Ardından dönerek Kurotsuchi'ye baktı.
"Aynı zamanda, zor zamanda yardımımıza koşan bu cesur ninjaları da unutmayacağız.
Konohalılar'a karşı hayatını riske ederek cesurca savaşan, Iwagakure'nin Kurotsuchi'si!
Vatanı Kirigakure'yi en zor zamanında tekrar hatırlayan ve hayatını bizim için feda ederek, lanetli yaratığı avlayan Hōuzuki Suigetsu!
Ve... şu an aramızda olmasa da, planı sayesinde hepimizi kurtaran, Sunagakure'nin Nara Temari'si!"
Chōjūrō'dan başlayarak, ninjaların hepsi, sırayla diz çöktü ve teker teker, ölenleri selam ettiler. Ne de olsa başka türlü anmalarının bir imkanı yoktu.

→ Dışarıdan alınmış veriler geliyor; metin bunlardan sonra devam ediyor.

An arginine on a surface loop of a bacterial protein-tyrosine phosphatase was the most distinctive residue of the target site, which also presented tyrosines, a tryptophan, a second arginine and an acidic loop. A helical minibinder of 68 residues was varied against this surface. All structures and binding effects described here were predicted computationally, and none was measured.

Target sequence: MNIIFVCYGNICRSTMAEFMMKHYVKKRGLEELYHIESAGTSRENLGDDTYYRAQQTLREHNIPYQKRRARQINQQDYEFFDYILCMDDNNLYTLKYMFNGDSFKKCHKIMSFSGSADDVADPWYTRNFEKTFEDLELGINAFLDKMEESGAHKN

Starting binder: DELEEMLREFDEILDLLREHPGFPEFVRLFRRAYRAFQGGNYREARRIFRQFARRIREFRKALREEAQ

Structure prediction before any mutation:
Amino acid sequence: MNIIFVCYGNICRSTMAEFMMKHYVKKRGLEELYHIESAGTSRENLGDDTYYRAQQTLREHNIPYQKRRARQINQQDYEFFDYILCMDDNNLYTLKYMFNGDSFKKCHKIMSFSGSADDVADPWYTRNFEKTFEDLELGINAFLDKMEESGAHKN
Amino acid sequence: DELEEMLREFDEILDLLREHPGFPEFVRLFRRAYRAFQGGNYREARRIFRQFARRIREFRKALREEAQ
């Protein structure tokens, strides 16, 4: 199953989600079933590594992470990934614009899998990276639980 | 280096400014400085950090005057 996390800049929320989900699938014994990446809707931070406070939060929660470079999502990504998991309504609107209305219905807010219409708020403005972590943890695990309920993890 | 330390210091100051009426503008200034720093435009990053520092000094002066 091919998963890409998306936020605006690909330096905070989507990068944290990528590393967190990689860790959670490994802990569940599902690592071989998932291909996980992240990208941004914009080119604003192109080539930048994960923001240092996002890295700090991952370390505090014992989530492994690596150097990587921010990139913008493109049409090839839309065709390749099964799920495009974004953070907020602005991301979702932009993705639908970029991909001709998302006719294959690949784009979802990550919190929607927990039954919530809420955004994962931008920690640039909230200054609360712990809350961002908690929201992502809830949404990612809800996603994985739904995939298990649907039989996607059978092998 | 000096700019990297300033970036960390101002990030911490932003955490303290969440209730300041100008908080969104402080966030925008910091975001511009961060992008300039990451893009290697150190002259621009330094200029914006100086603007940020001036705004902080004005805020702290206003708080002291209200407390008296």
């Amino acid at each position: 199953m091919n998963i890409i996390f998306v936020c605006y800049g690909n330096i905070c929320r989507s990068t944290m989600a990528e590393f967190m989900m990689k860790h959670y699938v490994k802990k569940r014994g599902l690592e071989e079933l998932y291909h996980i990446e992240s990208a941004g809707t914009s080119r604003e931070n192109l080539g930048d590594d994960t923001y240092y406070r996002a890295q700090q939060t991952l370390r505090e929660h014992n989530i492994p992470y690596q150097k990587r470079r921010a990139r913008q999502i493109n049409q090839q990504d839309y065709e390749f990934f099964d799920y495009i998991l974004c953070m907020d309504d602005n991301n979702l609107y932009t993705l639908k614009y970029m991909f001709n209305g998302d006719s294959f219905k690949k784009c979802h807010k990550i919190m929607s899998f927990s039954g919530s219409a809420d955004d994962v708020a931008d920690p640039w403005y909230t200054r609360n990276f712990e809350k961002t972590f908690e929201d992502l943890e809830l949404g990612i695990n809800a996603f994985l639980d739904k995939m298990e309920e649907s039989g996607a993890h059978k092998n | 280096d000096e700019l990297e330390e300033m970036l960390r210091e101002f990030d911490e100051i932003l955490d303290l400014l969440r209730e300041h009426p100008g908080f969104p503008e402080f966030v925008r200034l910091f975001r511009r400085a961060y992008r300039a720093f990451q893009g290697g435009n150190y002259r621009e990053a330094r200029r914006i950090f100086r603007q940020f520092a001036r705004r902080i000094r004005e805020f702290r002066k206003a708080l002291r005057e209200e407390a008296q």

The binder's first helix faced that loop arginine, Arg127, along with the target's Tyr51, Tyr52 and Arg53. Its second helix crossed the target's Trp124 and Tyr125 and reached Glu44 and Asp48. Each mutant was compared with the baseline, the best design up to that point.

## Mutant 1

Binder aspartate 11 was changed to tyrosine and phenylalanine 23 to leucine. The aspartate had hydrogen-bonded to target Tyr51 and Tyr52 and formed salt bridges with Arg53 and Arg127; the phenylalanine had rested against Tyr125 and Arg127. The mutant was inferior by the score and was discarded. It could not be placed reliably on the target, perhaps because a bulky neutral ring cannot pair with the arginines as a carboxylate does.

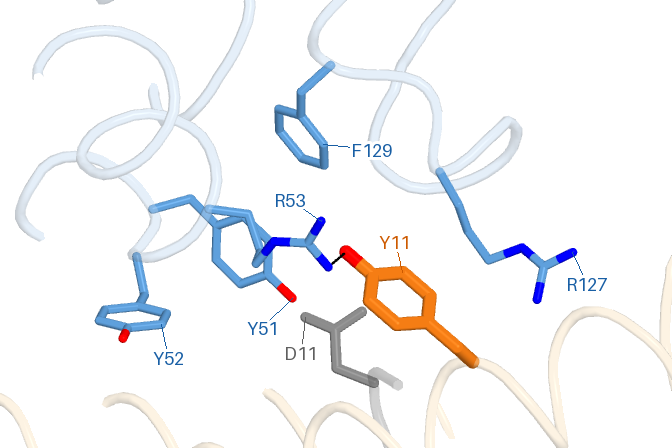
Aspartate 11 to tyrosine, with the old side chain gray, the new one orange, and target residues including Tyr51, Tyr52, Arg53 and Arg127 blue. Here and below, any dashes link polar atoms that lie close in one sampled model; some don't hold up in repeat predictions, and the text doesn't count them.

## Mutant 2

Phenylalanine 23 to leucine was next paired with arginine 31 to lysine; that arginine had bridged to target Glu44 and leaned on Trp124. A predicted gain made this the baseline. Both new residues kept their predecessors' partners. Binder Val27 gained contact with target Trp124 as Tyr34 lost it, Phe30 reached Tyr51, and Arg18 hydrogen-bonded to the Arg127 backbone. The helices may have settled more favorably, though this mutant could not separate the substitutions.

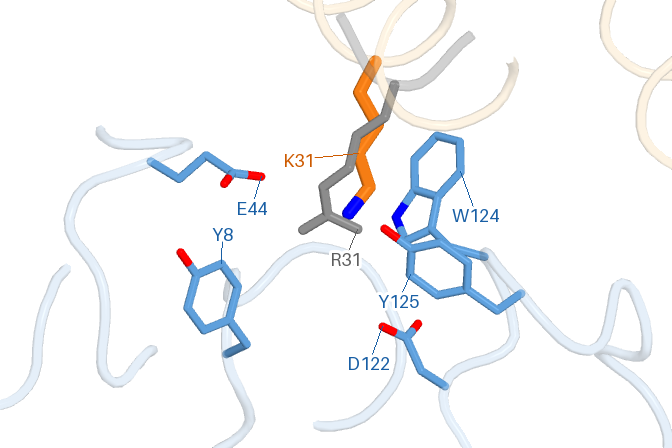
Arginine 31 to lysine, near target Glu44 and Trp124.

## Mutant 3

Onlar, ritüel halinde, hayatlarını kaybeden arkadaşlarının, kardeşlerinin, babalarının, annelerinin isimlerini tekrar ederken halk da yavaşça diz çökmeye başladı. Asker, sivil fark etmeksizin bir çok kişinin gözlerinden yaşlar süzülüyordu.

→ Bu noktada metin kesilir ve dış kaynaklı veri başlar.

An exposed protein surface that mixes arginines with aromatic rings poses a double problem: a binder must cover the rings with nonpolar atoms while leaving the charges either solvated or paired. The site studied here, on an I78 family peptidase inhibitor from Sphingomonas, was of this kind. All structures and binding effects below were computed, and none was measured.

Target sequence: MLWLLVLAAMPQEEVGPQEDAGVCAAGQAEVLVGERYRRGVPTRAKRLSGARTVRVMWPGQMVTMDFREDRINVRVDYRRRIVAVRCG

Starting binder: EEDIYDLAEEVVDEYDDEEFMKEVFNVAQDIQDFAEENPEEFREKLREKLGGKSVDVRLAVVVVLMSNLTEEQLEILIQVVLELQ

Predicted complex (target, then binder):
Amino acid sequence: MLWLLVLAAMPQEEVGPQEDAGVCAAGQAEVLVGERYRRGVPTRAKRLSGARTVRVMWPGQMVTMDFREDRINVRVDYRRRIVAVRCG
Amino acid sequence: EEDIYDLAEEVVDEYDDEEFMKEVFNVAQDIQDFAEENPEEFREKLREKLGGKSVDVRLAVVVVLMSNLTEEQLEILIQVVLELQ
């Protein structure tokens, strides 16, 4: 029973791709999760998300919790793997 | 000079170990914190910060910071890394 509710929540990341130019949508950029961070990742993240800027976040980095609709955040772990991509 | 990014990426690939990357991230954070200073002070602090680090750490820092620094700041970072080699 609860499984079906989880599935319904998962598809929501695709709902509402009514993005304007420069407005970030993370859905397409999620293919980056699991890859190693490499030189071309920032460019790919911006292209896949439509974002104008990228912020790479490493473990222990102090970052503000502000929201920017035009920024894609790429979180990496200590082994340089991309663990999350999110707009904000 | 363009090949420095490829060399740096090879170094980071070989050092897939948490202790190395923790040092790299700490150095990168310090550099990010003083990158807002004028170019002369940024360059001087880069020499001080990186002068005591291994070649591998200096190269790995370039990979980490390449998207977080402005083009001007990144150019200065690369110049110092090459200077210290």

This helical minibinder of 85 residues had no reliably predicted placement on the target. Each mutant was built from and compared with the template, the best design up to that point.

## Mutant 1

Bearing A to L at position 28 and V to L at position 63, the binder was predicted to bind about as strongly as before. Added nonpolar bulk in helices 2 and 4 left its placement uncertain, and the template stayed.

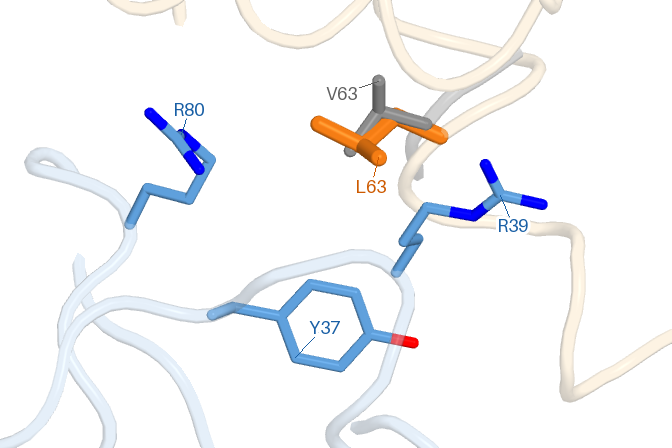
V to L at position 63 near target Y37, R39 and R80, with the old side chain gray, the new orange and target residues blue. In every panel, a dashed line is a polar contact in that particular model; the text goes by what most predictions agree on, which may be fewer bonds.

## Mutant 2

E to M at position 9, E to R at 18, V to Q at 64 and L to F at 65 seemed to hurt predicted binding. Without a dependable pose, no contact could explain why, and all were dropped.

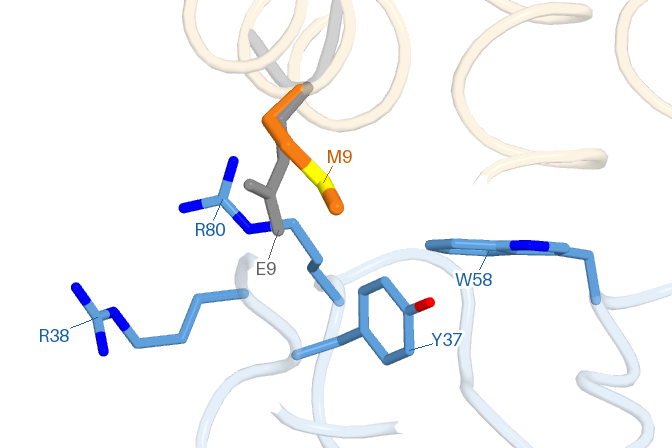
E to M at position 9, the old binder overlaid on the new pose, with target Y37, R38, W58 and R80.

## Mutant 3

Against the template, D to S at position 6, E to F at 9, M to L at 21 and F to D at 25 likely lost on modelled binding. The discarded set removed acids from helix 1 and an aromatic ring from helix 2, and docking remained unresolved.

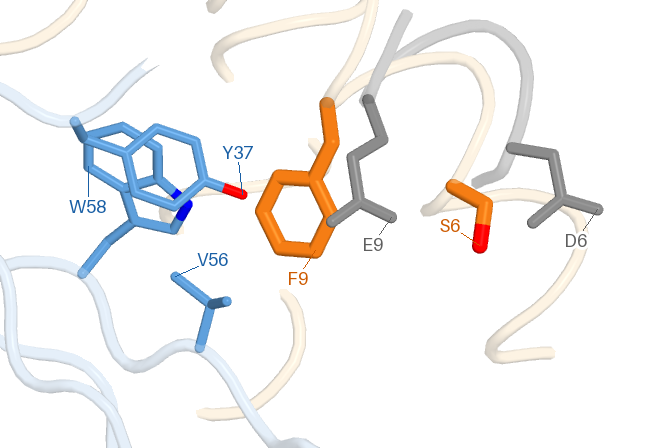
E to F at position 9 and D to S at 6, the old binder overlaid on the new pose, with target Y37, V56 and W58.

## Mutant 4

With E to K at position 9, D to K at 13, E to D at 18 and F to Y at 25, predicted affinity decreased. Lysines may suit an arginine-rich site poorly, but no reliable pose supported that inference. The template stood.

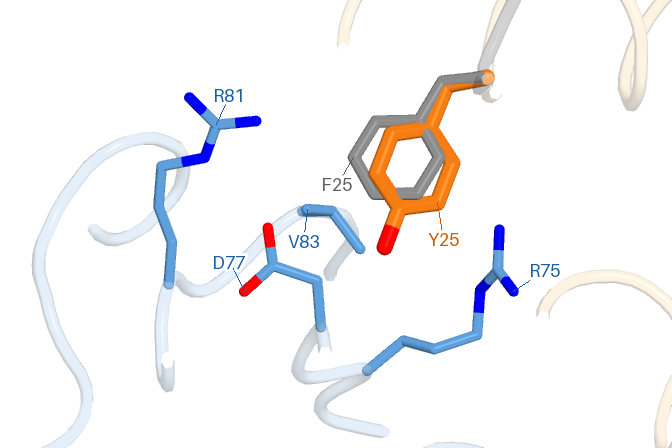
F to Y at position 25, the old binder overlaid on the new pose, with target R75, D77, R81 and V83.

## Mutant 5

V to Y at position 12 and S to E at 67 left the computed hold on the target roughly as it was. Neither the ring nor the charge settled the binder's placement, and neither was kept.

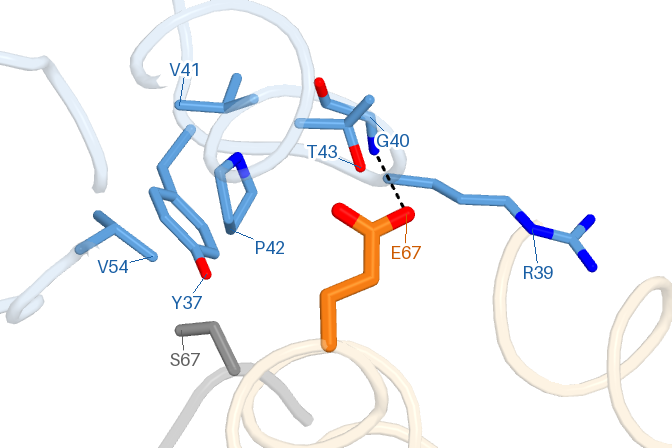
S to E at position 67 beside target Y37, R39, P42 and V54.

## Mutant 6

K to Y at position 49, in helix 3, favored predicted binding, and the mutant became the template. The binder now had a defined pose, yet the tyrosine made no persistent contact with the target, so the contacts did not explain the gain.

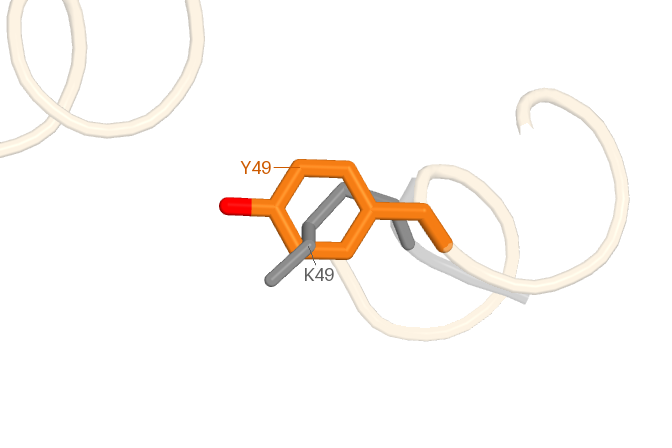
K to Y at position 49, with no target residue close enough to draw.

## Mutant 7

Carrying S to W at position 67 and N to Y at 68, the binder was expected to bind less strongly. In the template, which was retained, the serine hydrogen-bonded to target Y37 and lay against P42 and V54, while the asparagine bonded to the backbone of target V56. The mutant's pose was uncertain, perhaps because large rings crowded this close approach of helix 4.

Aralarından çeşitli sesler yükseliyordu. İsimler niceydi, savaşta verilen kayıplar gibi. Chōjūrō'nun ve onun söylediği kişilerin adı geçse de, en çok iki tanesi duyuluyordu.
"Hōzuki Suigetsu, Kirigakure'nin Ejder-Avcısı.

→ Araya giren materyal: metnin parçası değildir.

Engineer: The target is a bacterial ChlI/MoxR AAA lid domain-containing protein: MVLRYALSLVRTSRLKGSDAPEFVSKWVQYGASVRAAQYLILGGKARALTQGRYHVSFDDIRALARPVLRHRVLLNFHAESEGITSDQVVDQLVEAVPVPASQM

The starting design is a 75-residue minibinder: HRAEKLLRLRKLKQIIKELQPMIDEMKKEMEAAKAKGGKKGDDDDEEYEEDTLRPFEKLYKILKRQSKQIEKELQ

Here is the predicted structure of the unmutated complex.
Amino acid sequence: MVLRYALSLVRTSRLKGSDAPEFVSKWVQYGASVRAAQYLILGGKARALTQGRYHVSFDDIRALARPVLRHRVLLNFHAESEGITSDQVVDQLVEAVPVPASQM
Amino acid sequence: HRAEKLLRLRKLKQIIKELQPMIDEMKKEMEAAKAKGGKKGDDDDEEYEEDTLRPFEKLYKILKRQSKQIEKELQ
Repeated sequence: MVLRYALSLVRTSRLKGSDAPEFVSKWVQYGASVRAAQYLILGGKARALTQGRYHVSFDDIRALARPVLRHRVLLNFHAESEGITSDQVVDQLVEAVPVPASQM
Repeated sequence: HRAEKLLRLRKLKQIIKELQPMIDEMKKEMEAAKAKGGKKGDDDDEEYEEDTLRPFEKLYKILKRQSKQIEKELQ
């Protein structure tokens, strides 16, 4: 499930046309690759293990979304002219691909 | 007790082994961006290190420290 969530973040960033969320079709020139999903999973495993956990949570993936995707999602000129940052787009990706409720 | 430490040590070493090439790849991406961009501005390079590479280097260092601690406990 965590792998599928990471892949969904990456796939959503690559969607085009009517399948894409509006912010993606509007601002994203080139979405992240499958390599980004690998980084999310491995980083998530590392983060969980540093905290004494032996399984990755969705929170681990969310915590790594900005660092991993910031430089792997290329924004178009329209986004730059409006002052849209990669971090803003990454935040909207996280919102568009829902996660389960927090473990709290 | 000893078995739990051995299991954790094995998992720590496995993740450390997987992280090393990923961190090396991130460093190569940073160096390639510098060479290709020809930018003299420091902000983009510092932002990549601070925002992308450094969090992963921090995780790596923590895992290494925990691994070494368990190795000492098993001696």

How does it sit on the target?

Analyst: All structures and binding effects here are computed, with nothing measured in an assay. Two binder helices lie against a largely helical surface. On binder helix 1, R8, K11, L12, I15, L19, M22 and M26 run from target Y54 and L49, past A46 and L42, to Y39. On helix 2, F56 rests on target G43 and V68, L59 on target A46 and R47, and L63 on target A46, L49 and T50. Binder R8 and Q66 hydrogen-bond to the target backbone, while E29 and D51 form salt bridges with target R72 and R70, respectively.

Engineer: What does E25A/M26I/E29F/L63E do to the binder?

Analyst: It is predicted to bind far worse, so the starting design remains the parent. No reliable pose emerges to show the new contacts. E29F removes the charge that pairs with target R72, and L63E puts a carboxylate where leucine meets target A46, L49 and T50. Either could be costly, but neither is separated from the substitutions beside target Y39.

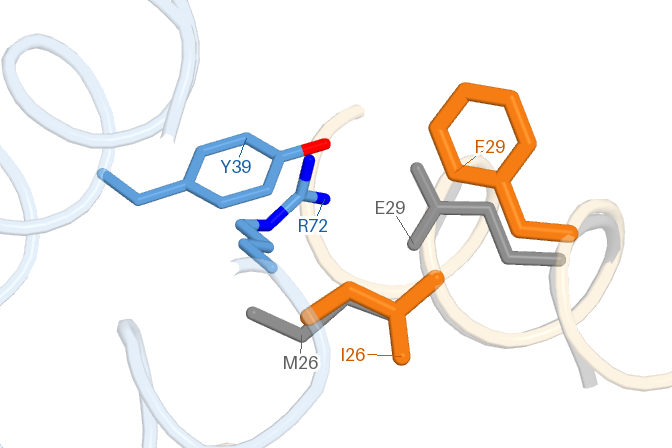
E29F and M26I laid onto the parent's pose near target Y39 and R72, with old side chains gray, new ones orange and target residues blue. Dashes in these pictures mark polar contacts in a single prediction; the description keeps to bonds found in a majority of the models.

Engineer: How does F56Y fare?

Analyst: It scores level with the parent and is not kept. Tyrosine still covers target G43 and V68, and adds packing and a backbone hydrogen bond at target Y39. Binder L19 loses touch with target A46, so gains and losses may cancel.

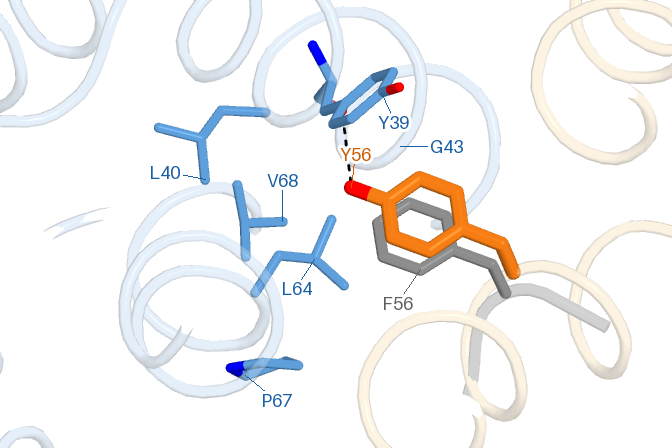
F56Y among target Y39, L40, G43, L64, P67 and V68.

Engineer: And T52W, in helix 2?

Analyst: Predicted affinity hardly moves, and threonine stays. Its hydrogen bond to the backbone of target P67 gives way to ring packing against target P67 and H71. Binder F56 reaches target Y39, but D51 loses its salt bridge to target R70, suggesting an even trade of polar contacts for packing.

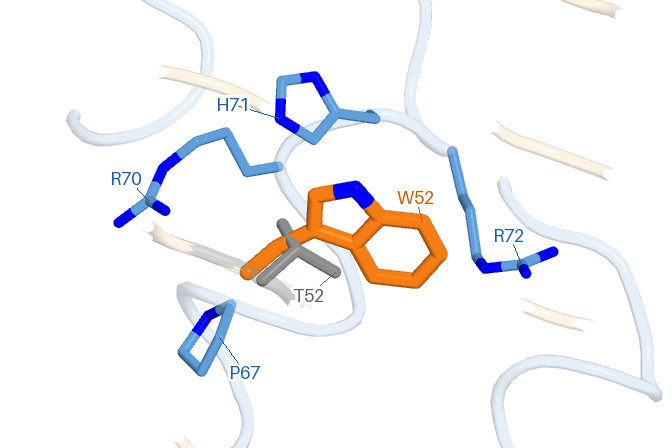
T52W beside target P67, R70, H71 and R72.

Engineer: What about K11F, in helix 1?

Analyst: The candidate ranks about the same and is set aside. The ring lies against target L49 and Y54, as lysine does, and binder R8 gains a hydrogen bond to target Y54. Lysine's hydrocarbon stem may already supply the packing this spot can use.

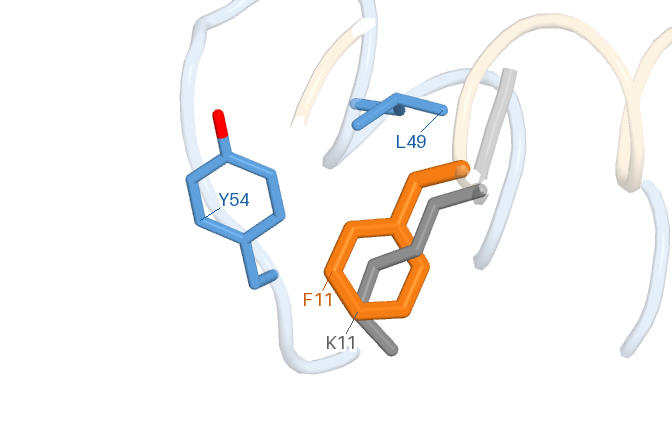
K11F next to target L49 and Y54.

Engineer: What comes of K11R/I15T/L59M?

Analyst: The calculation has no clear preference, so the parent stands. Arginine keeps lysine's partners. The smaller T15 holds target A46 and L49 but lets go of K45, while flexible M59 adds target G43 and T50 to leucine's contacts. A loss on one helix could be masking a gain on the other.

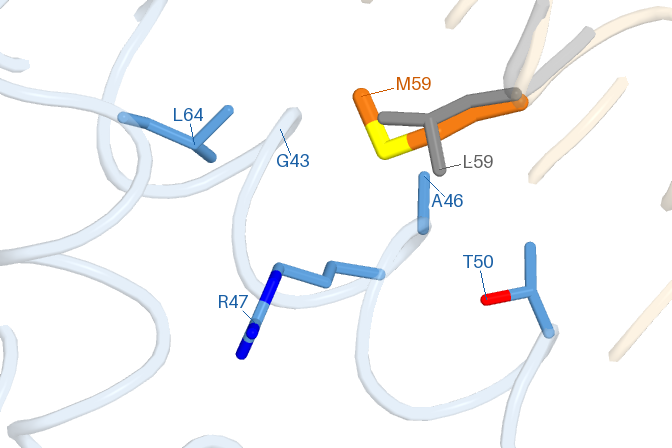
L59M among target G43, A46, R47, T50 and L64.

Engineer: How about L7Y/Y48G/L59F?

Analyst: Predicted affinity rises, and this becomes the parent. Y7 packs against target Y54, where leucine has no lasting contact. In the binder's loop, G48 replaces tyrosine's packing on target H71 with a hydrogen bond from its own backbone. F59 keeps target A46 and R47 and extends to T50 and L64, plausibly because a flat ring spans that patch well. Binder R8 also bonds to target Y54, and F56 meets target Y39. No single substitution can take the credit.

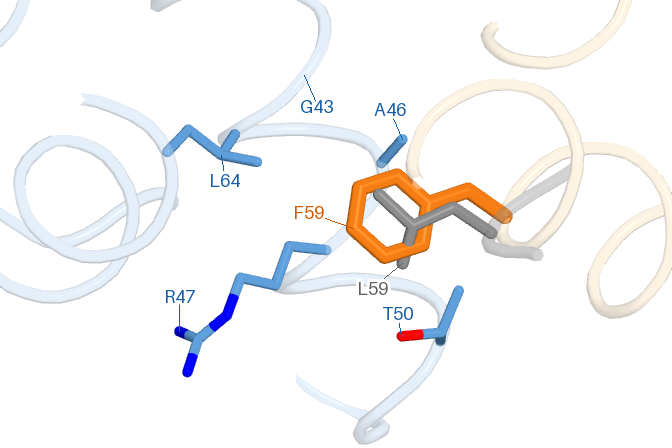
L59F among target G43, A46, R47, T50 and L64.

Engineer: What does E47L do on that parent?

Sunagakure'nin Nara Temari'si, Altın Komutan."
Pek çok arkadaşını bu savaşta kaybetmiş olan Chōjūrō'ya baktı, Kurotsuchi. Adam, savaşta kaybettiği Hiramekarei yerine eline aldığı bir kılıcı yere dayamış ve iki eli onun üstünde kenetlenmişti. Dimdik, bir heykel gibi dikilirken, gözyaşlarını gizlemeye çalışıyordu. Kız ise, artık yorulmuştu ve evine, Iwagakure'ye dönmek istiyordu.

----------------------

Günümüz zamanında, uzaklarda bir yerde, Naruto gözlerini açtı ve oğlu Boruto'ya baktı.